- **EXERCISE BRIEF**
Each line of the records below that holds "QVQLQESGGGLVQAGGSLRLSCAASGHTRFLGITGWFRQAPGKEREFVGAINLDDGSTSYADSVKDRFTISRDNAKNTVYLEMNNLKPEDTAVYYCAAGHLPVWDVTADDDYTYWGQGTQVTVSS" should be returned.

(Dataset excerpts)
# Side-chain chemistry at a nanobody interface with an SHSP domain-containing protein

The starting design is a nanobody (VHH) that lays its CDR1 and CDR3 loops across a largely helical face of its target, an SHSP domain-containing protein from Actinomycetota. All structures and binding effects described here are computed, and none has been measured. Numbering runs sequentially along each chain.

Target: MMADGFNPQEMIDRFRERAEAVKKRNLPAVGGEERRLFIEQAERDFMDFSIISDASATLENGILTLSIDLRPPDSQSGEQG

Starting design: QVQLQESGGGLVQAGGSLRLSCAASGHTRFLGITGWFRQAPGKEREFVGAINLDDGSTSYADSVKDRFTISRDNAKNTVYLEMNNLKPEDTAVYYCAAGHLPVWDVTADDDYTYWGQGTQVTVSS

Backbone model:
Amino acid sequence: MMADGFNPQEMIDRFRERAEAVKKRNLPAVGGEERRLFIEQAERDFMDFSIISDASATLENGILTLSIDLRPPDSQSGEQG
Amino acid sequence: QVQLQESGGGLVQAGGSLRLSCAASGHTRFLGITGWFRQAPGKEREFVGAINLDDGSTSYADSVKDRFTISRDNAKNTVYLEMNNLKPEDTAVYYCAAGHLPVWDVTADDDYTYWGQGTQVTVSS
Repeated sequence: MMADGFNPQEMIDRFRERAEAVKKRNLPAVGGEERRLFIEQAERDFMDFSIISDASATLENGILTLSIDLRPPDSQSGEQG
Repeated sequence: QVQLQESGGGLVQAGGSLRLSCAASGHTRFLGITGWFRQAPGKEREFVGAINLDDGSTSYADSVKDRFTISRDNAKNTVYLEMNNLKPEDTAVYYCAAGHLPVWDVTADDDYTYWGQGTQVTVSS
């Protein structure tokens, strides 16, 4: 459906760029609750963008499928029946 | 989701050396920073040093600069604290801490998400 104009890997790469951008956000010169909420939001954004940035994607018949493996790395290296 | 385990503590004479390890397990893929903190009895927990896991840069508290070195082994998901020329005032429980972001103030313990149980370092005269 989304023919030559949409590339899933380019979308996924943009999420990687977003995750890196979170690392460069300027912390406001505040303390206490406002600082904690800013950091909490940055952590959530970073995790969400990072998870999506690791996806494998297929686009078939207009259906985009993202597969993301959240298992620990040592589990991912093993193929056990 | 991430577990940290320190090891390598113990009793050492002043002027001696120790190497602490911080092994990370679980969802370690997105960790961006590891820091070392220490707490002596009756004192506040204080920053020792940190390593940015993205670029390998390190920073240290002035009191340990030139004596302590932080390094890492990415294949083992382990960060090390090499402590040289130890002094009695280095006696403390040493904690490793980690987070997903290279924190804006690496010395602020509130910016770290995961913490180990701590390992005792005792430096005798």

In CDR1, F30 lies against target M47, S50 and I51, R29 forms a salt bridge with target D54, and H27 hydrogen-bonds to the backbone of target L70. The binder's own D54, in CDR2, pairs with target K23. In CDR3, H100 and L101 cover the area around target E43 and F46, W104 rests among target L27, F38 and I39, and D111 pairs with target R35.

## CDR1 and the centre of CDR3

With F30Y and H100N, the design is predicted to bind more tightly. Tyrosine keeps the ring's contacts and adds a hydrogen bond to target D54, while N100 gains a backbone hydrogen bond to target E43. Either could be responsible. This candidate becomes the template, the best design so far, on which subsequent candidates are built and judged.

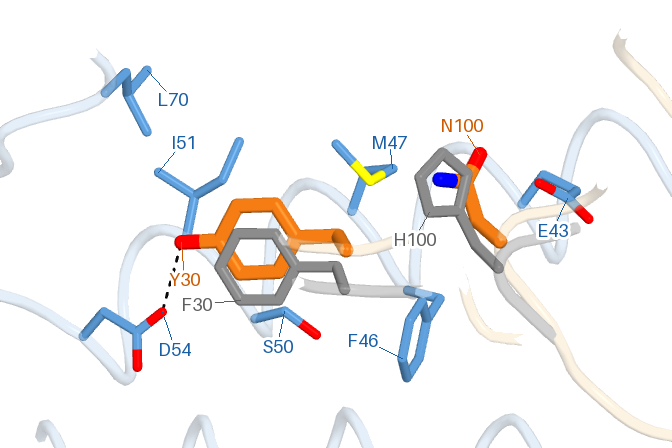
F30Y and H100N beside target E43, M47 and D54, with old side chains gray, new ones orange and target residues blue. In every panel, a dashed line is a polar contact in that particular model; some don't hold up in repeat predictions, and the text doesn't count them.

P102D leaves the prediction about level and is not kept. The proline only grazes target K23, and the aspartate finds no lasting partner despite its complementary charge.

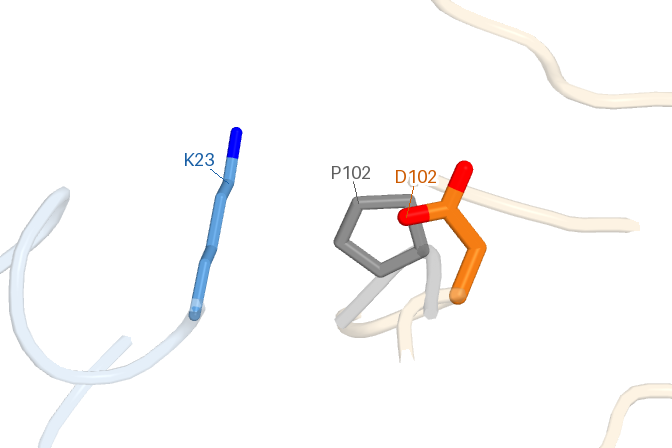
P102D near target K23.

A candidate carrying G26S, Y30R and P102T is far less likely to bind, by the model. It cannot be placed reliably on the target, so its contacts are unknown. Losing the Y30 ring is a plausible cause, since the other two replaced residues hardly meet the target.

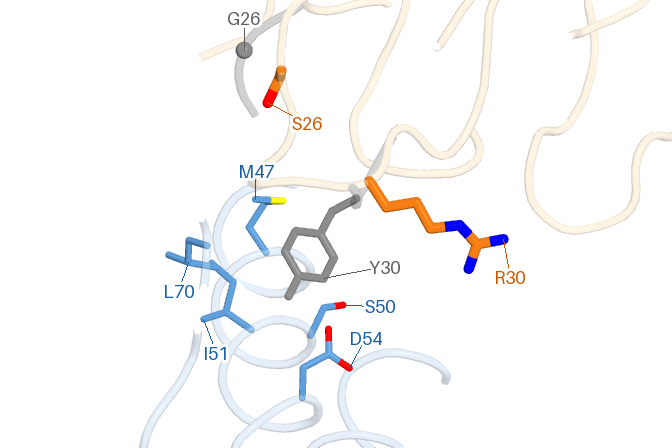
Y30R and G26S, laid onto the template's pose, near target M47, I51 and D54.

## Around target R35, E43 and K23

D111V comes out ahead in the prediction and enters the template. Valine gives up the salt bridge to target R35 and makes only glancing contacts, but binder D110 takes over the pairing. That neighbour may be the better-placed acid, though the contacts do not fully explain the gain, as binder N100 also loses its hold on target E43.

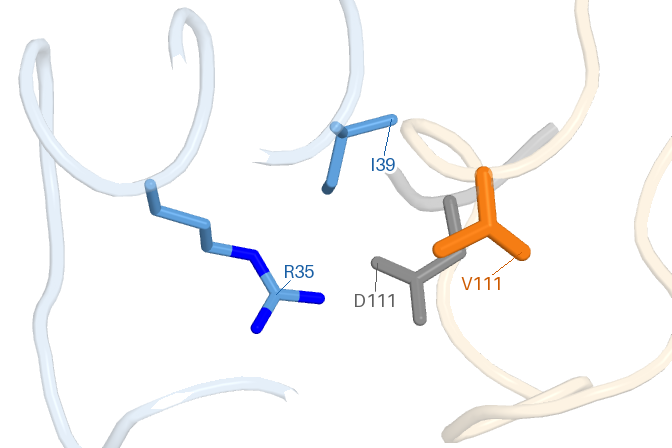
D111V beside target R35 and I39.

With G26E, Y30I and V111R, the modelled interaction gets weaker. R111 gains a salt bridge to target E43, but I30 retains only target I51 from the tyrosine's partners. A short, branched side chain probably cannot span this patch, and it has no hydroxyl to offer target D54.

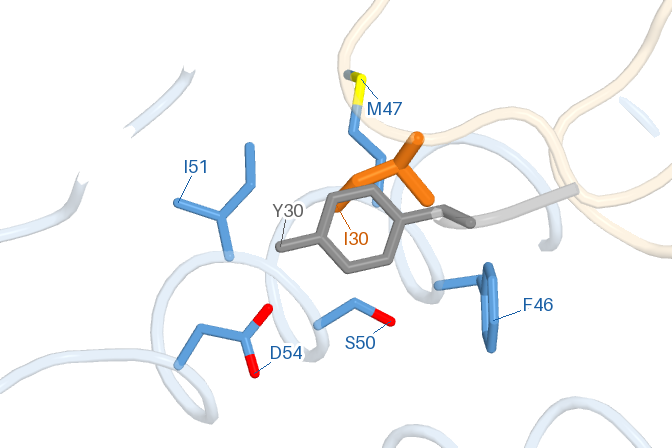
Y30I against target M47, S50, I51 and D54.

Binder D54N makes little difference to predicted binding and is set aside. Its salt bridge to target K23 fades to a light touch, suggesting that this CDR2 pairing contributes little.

--

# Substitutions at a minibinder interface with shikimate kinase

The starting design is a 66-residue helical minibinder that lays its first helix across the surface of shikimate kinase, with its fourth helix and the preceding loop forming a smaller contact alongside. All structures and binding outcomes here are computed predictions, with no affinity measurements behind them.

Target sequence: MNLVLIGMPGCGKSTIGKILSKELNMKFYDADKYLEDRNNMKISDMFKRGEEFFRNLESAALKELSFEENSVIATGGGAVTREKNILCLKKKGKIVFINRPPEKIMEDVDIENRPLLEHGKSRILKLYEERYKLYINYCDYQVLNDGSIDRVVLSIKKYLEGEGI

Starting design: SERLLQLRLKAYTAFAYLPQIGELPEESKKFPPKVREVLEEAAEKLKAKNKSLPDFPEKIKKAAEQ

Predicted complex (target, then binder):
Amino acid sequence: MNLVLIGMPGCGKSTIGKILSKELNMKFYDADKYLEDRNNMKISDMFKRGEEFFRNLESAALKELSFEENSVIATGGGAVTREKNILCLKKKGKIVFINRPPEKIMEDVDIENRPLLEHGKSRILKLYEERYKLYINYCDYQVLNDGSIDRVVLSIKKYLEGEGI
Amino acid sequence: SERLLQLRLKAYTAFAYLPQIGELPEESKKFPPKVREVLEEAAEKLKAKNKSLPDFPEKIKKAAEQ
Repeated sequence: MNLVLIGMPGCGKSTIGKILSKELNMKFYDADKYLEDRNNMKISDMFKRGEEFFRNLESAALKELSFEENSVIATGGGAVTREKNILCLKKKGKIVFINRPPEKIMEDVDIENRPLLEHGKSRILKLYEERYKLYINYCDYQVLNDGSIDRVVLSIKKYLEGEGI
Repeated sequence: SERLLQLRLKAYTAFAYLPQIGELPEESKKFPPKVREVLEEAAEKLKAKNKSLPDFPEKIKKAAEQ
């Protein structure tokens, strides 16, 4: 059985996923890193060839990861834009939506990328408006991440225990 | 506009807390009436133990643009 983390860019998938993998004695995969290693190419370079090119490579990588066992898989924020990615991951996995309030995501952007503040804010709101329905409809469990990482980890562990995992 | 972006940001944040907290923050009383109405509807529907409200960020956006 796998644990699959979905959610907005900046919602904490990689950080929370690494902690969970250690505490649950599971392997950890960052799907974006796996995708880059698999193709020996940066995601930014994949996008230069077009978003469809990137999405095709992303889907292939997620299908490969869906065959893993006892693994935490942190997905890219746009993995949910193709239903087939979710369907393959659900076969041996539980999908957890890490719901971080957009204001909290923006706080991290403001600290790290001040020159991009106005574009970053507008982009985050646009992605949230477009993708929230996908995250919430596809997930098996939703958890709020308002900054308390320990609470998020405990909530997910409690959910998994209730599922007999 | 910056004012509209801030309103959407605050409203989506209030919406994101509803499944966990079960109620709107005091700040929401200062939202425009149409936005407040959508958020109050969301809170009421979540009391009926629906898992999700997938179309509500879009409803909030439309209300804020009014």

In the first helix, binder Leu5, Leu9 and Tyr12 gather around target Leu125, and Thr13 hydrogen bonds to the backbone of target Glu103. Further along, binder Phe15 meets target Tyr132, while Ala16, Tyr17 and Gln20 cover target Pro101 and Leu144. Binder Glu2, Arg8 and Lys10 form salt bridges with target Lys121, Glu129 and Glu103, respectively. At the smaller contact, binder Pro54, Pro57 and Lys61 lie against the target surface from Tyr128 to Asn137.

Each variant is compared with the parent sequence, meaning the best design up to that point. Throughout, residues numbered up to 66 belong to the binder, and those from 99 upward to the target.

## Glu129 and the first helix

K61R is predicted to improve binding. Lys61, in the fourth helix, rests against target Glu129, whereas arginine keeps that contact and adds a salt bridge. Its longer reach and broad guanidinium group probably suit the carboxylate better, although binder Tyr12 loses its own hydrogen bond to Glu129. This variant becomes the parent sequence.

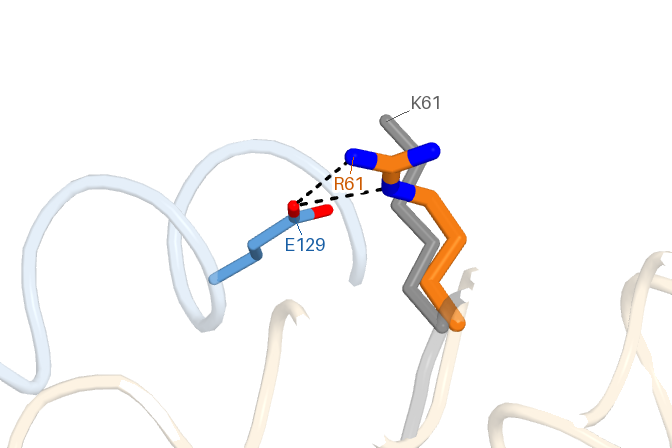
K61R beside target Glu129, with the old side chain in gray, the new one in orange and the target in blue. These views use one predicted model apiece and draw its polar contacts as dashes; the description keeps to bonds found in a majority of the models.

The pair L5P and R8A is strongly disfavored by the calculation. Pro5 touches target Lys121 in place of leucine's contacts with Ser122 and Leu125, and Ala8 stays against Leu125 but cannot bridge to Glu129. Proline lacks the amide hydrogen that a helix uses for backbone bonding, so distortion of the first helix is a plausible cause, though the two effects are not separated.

==

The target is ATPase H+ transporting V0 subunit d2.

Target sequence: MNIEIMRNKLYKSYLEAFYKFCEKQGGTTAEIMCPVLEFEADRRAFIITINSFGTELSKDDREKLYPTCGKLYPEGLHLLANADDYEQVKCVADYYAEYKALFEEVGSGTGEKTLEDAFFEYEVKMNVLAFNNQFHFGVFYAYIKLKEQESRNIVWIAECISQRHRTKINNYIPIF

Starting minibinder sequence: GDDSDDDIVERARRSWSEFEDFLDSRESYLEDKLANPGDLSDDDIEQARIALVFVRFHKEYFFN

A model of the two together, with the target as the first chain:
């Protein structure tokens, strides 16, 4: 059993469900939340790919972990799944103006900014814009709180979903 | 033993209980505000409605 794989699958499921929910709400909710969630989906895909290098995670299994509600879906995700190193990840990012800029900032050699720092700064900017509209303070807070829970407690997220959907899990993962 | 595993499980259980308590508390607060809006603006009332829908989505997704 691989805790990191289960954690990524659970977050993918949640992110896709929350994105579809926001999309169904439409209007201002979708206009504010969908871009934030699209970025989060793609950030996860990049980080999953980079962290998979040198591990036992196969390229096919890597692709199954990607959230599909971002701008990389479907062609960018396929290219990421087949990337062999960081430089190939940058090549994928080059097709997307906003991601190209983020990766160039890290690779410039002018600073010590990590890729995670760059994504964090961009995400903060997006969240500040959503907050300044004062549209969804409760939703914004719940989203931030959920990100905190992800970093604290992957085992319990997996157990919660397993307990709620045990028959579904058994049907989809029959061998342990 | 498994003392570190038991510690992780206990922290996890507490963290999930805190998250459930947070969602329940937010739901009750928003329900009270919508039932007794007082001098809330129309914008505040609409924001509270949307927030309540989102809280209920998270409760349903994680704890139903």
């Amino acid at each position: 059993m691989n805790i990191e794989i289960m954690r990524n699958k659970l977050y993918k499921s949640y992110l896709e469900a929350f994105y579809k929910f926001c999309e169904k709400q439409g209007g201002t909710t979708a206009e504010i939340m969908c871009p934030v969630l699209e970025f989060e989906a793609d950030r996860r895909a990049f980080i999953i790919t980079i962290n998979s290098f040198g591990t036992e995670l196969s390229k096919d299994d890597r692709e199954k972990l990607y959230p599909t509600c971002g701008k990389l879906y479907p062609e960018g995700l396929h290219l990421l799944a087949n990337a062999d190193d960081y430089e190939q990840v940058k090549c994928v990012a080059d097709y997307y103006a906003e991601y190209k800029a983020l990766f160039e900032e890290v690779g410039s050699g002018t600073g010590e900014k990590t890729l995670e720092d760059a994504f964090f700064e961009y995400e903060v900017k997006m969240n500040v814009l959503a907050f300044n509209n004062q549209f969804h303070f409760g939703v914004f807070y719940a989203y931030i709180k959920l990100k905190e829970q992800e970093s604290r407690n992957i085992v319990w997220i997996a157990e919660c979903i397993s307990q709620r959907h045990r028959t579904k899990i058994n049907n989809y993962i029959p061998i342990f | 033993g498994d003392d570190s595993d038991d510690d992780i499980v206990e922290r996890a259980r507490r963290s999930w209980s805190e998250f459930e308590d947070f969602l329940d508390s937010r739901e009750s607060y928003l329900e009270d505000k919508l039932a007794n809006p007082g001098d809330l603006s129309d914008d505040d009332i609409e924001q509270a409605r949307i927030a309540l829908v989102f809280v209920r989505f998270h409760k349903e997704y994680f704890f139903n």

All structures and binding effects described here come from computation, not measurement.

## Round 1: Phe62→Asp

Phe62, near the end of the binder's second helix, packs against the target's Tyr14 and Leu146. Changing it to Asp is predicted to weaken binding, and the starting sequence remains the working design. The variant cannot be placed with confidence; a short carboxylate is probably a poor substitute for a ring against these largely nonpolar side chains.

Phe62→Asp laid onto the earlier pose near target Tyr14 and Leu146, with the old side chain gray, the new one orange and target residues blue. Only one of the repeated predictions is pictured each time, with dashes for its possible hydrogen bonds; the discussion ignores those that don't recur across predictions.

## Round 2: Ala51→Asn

- **TASK ANSWER**
Starting design: QVQLQESGGGLVQAGGSLRLSCAASGHTRFLGITGWFRQAPGKEREFVGAINLDDGSTSYADSVKDRFTISRDNAKNTVYLEMNNLKPEDTAVYYCAAGHLPVWDVTADDDYTYWGQGTQVTVSS
Amino acid sequence: QVQLQESGGGLVQAGGSLRLSCAASGHTRFLGITGWFRQAPGKEREFVGAINLDDGSTSYADSVKDRFTISRDNAKNTVYLEMNNLKPEDTAVYYCAAGHLPVWDVTADDDYTYWGQGTQVTVSS
Repeated sequence: QVQLQESGGGLVQAGGSLRLSCAASGHTRFLGITGWFRQAPGKEREFVGAINLDDGSTSYADSVKDRFTISRDNAKNTVYLEMNNLKPEDTAVYYCAAGHLPVWDVTADDDYTYWGQGTQVTVSS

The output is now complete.